» Instructions to follow: Find all lines below containing the string "bonds" and return them.

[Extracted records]
━━━━━━━━━━━━━━━━

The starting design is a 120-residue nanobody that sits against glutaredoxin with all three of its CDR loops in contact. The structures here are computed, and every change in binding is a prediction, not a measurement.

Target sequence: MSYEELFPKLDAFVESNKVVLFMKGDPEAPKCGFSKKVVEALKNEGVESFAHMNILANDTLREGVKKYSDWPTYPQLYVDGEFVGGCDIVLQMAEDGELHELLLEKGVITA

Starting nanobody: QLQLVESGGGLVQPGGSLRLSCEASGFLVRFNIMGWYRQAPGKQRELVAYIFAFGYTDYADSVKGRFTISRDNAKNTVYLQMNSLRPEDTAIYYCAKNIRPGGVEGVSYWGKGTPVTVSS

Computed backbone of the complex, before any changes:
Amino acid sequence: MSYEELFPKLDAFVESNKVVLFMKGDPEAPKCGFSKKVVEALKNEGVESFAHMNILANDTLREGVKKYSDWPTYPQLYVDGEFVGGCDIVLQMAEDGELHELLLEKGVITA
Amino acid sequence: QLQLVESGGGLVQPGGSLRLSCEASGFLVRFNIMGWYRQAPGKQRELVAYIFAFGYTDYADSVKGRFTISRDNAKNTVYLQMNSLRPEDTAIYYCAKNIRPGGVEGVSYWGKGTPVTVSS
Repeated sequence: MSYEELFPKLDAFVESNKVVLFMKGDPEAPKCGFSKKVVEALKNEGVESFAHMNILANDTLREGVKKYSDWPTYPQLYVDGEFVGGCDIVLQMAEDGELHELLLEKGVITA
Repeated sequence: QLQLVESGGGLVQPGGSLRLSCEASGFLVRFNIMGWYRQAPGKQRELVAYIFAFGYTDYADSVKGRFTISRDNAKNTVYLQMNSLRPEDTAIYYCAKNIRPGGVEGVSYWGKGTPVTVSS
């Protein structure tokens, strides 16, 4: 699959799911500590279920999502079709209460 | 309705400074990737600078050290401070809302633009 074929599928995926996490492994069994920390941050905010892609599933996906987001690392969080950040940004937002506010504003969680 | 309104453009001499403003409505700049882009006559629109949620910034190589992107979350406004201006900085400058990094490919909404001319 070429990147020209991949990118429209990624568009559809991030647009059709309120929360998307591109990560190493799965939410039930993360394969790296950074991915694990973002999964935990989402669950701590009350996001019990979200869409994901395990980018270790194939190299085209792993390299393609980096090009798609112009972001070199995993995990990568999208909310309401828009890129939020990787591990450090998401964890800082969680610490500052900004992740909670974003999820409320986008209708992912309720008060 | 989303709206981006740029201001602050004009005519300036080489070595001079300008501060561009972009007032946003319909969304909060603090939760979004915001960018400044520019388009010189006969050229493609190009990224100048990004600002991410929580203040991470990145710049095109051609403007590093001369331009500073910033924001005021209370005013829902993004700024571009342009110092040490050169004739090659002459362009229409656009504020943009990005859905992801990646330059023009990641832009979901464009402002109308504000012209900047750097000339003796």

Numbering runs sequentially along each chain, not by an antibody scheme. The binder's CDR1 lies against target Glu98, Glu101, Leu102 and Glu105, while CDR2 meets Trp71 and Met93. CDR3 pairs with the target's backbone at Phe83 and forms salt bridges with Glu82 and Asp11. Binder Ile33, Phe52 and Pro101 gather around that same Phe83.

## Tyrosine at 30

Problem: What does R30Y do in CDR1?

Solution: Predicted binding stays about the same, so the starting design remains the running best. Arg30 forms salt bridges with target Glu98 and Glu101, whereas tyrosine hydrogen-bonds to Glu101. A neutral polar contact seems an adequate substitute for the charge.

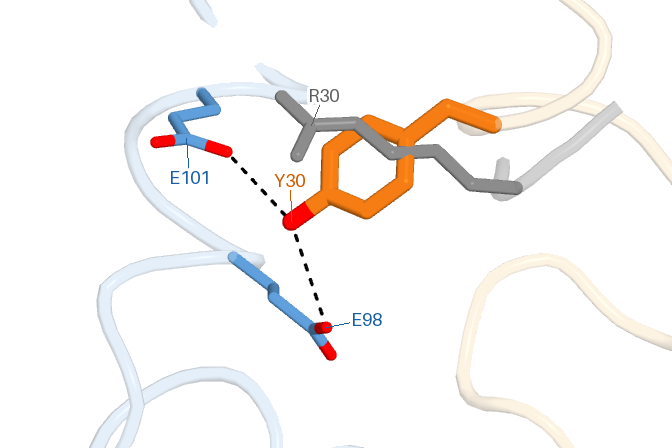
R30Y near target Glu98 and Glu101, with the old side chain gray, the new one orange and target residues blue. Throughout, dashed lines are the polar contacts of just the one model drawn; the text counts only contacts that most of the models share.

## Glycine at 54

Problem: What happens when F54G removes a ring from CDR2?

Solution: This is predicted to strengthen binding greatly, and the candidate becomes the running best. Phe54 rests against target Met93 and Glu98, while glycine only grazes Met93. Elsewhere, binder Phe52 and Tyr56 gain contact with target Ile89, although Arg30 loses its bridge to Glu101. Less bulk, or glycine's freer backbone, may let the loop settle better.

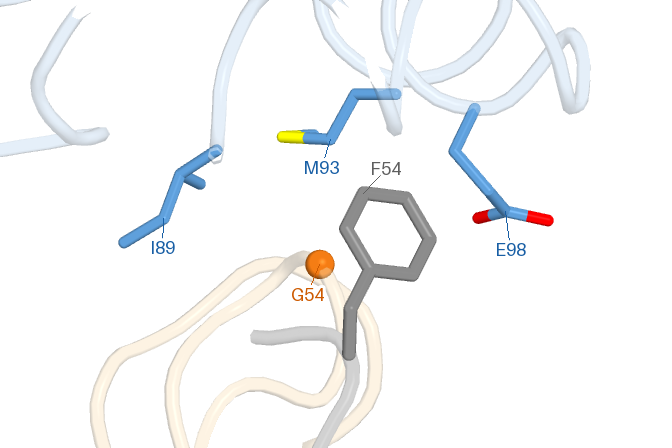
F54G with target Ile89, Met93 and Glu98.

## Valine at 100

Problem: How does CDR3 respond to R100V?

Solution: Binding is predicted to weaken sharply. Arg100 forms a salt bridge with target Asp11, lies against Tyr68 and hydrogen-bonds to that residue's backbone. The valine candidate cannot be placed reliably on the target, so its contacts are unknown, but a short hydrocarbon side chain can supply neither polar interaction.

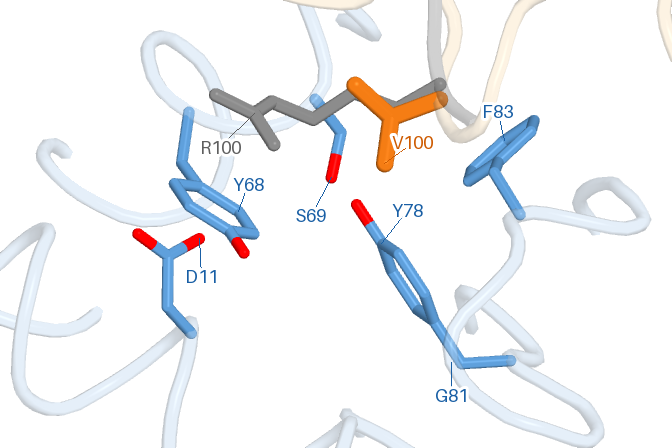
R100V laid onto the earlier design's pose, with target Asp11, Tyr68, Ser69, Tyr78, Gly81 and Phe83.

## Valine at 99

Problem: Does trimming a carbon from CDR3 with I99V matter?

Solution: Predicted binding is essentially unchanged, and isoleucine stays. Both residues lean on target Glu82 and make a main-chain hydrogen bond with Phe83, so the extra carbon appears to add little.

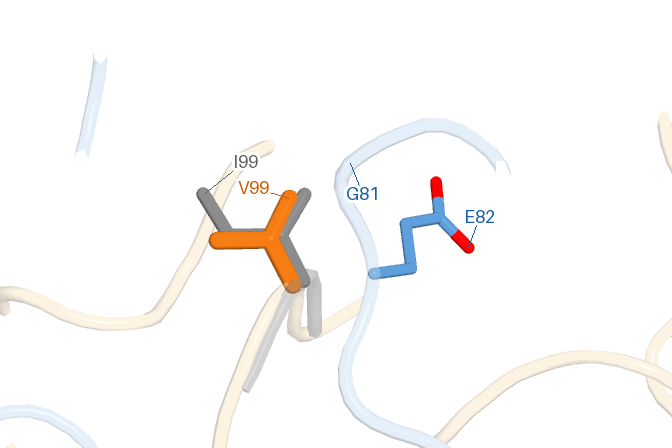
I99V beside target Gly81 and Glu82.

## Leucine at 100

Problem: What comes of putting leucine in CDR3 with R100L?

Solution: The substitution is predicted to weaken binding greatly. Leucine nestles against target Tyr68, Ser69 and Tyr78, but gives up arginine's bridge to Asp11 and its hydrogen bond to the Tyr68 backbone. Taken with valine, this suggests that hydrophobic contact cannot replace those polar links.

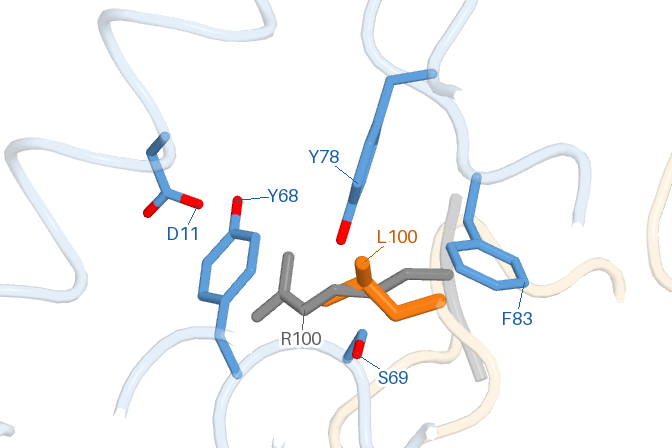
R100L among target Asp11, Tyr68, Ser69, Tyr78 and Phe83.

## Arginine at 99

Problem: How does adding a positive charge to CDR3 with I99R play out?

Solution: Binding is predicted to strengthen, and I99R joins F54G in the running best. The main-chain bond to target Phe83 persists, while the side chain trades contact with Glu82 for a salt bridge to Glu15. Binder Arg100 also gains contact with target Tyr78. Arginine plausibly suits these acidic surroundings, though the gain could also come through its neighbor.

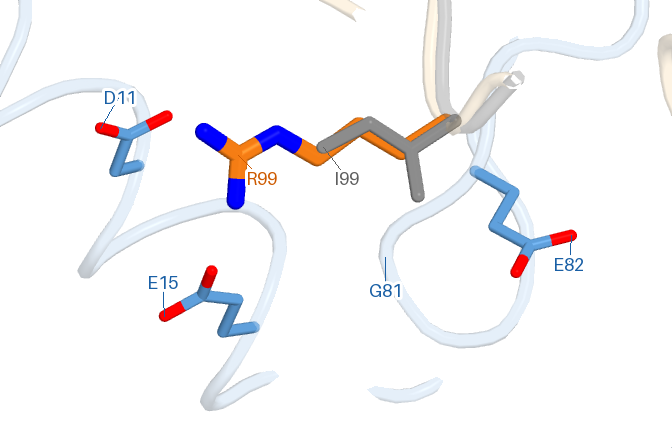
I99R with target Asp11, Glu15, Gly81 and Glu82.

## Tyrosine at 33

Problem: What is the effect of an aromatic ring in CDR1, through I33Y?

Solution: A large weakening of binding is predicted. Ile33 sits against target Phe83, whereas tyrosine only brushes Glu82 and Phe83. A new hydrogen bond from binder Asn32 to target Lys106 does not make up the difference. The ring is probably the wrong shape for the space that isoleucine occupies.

━━━━━━━━━━━━━━━━

» Answer section:
Solution: Predicted binding stays about the same, so the starting design remains the running best. Arg30 forms salt bridges with target Glu98 and Glu101, whereas tyrosine hydrogen-bonds to Glu101. A neutral polar contact seems an adequate substitute for the charge.
Solution: Binding is predicted to weaken sharply. Arg100 forms a salt bridge with target Asp11, lies against Tyr68 and hydrogen-bonds to that residue's backbone. The valine candidate cannot be placed reliably on the target, so its contacts are unknown, but a short hydrocarbon side chain can supply neither polar interaction.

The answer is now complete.